In people with a high genetic risk for T1D, the first signs can appear very early in life, with the peak incidence of the first autoantibody appearance occurring before age two [29]. While many people with only one autoantibody will not develop T1D, progression to two or more serum autoantibodies in children is associated with an 84% risk of clinical T1D by the start of adulthood [29, 30]. This has led to the establishment of a new classification of the stages of T1D [1, 30, 31].

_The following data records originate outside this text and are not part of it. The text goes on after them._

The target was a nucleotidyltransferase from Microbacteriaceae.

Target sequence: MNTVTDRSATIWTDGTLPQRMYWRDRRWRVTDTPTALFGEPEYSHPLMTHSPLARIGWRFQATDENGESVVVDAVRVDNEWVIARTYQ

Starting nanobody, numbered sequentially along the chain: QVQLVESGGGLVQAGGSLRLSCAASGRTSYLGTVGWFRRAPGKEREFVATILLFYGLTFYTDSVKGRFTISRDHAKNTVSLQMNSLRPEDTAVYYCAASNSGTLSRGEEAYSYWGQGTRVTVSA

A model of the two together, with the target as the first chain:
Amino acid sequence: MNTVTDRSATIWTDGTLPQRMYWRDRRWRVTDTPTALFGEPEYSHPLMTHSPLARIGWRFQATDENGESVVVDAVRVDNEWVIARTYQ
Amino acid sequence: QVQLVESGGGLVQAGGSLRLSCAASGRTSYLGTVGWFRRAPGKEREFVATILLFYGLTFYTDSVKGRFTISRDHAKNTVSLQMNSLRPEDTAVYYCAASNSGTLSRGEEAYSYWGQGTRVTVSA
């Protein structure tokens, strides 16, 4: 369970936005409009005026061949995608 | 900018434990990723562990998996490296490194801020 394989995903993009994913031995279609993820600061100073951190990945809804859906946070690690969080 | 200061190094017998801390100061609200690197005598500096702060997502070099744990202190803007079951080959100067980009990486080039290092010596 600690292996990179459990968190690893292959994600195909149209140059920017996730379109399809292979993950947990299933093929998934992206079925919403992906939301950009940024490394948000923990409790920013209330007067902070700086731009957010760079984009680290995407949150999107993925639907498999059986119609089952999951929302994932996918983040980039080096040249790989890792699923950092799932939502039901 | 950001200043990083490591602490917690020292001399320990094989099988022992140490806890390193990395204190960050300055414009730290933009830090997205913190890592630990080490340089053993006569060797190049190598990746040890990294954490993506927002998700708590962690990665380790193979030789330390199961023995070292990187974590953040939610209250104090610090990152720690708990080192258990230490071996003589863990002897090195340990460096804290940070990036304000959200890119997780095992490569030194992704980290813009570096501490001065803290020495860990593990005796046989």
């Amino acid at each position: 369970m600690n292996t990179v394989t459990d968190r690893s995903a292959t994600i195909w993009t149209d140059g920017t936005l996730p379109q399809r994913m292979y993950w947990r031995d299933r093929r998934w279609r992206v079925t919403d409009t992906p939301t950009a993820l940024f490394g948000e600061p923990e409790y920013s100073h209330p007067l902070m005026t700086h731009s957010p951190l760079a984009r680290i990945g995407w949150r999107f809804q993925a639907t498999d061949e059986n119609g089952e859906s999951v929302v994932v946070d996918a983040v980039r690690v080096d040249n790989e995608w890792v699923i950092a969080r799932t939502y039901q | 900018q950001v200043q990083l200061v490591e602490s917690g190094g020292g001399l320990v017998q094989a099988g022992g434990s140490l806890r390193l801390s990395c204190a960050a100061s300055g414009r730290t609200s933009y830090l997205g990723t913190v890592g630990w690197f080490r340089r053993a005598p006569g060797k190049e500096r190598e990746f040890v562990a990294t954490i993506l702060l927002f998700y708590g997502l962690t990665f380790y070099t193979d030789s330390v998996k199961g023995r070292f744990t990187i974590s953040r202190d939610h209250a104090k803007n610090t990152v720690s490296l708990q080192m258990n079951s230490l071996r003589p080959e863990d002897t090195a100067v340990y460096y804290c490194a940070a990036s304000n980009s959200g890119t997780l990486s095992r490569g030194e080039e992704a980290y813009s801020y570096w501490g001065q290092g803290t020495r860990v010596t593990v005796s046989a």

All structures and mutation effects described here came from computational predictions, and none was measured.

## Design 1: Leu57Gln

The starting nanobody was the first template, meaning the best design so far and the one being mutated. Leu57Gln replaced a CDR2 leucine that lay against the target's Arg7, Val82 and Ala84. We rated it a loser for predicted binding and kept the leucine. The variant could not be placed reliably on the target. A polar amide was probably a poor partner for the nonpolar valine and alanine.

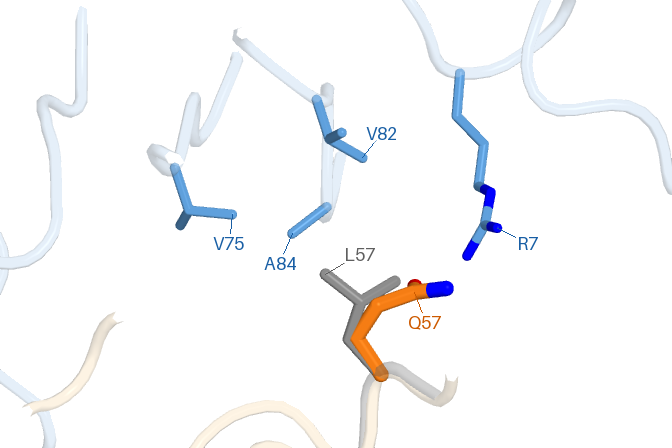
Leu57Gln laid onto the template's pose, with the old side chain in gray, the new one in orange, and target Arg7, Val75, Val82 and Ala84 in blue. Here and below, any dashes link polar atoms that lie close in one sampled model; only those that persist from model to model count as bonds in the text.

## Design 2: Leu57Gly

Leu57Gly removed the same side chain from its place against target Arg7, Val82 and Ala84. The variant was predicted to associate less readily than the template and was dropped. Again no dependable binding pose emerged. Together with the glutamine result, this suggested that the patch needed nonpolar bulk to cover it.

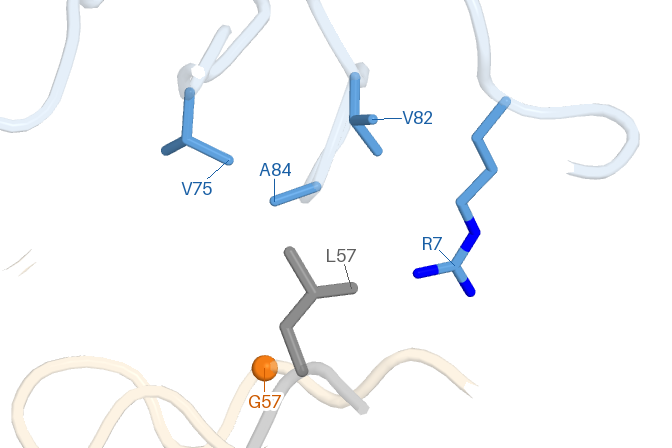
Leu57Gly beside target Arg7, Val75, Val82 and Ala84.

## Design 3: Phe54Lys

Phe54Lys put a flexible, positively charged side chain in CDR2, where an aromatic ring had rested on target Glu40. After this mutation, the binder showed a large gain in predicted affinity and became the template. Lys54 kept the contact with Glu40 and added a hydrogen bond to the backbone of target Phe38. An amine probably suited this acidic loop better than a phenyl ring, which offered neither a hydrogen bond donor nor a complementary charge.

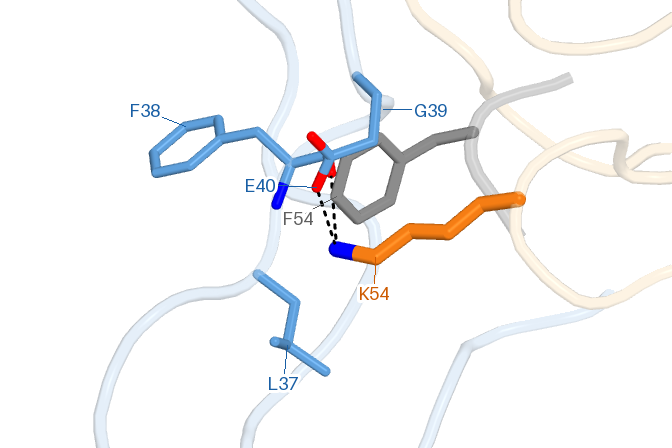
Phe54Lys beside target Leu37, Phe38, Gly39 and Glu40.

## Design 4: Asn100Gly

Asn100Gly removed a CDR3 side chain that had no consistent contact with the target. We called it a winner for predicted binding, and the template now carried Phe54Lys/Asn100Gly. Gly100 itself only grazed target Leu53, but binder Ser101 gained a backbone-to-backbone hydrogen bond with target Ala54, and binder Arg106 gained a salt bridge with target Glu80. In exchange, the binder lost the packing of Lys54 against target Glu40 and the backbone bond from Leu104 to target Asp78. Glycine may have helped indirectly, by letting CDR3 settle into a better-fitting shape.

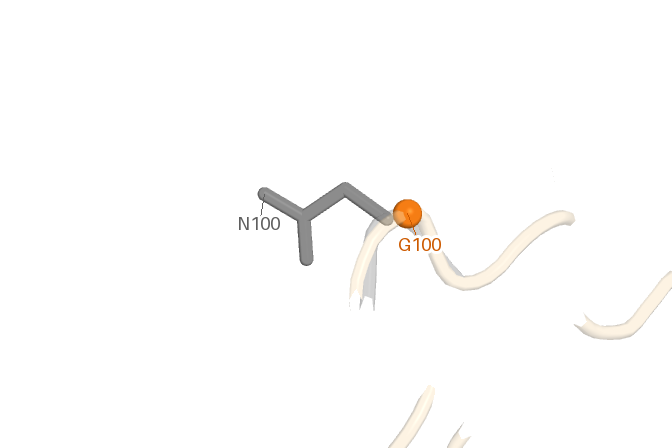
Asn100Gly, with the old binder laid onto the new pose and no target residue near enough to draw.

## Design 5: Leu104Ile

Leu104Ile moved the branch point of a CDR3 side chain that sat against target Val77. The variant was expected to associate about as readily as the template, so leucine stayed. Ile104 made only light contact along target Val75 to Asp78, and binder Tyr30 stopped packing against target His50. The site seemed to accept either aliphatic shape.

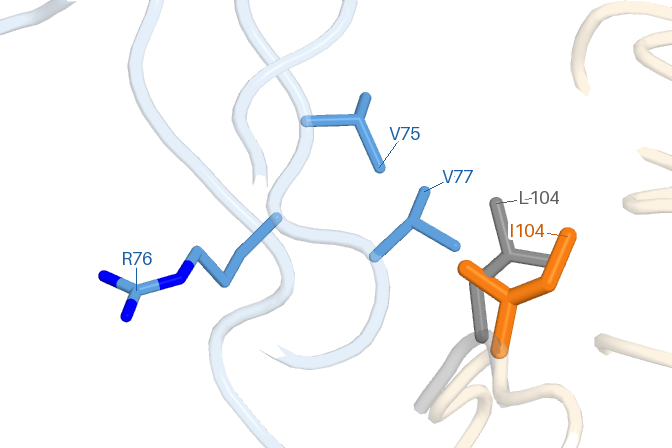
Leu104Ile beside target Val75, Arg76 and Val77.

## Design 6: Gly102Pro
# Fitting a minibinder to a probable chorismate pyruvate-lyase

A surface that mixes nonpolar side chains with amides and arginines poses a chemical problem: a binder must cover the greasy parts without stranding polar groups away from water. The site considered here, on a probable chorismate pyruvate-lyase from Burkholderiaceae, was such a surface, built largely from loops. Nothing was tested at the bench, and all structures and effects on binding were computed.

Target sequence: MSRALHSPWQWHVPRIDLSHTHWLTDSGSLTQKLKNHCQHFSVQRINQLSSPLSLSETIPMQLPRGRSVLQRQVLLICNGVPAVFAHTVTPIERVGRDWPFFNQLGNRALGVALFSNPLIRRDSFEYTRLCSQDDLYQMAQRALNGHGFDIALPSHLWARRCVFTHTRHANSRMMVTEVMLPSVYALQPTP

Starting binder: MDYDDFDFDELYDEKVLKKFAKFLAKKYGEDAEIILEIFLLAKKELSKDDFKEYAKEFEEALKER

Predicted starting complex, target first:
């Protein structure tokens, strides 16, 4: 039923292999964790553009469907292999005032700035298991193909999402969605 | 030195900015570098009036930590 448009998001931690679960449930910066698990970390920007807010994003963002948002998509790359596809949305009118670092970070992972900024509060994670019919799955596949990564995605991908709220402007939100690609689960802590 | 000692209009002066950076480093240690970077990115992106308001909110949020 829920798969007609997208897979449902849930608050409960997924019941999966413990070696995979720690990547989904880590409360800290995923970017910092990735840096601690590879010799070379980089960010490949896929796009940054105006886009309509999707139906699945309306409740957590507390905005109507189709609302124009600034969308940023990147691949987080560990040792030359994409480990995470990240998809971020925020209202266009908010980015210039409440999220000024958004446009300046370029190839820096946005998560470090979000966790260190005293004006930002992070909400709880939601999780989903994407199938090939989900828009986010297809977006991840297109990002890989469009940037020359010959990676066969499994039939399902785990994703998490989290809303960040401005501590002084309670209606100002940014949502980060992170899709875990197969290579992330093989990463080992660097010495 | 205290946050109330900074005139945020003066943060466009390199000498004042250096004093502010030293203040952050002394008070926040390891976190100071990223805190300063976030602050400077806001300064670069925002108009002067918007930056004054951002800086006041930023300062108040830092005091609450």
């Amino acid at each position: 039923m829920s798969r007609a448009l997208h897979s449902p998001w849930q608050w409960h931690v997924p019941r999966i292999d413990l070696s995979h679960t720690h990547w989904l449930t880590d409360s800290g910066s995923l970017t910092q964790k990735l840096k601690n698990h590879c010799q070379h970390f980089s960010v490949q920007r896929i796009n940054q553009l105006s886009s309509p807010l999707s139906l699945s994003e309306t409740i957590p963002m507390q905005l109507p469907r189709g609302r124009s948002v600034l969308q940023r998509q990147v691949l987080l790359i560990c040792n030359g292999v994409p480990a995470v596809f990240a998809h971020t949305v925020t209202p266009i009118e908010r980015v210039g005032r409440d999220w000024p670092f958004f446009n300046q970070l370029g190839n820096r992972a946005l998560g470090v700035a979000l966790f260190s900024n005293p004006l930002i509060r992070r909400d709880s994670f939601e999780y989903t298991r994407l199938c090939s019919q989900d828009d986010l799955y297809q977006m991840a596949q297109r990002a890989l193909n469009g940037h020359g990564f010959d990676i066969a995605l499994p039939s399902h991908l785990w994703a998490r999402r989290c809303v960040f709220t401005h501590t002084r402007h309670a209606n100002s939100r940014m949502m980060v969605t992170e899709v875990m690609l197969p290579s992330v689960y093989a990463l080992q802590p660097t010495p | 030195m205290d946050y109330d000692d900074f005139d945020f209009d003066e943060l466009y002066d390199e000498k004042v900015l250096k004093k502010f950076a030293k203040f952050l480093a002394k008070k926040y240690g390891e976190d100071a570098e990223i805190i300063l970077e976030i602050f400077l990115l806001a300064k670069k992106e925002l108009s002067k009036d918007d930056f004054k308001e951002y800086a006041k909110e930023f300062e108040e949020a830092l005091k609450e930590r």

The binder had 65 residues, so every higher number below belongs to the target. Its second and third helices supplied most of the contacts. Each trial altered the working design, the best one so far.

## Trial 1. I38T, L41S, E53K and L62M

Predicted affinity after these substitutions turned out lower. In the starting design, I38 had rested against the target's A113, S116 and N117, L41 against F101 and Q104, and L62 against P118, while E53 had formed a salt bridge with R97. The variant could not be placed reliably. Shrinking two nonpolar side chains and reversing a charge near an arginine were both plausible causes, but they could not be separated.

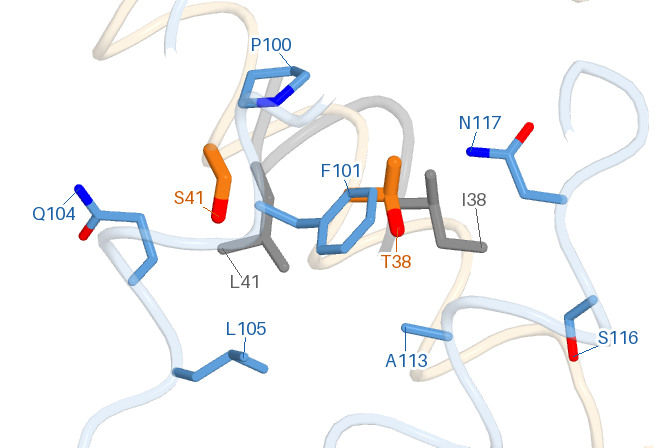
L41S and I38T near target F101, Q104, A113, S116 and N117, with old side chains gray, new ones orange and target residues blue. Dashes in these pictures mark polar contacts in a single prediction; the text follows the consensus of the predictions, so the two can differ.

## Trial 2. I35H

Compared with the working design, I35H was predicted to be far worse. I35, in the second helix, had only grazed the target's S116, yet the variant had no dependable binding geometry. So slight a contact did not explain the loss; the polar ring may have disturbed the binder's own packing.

The preclinical Stage 1 is now defined as the ‘start of diabetes’ and is characterised by the presence of two or more autoantibodies but with normal blood glucose levels [1, 31]. As the disease advances through Stages 2 and 3, metabolic abnormalities will emerge, progressing from dysglycaemia without symptoms (Stage 2) to clinical onset (i.e., hyperglycaemia-related symptoms) and diagnosis (Stage 3) [1, 31].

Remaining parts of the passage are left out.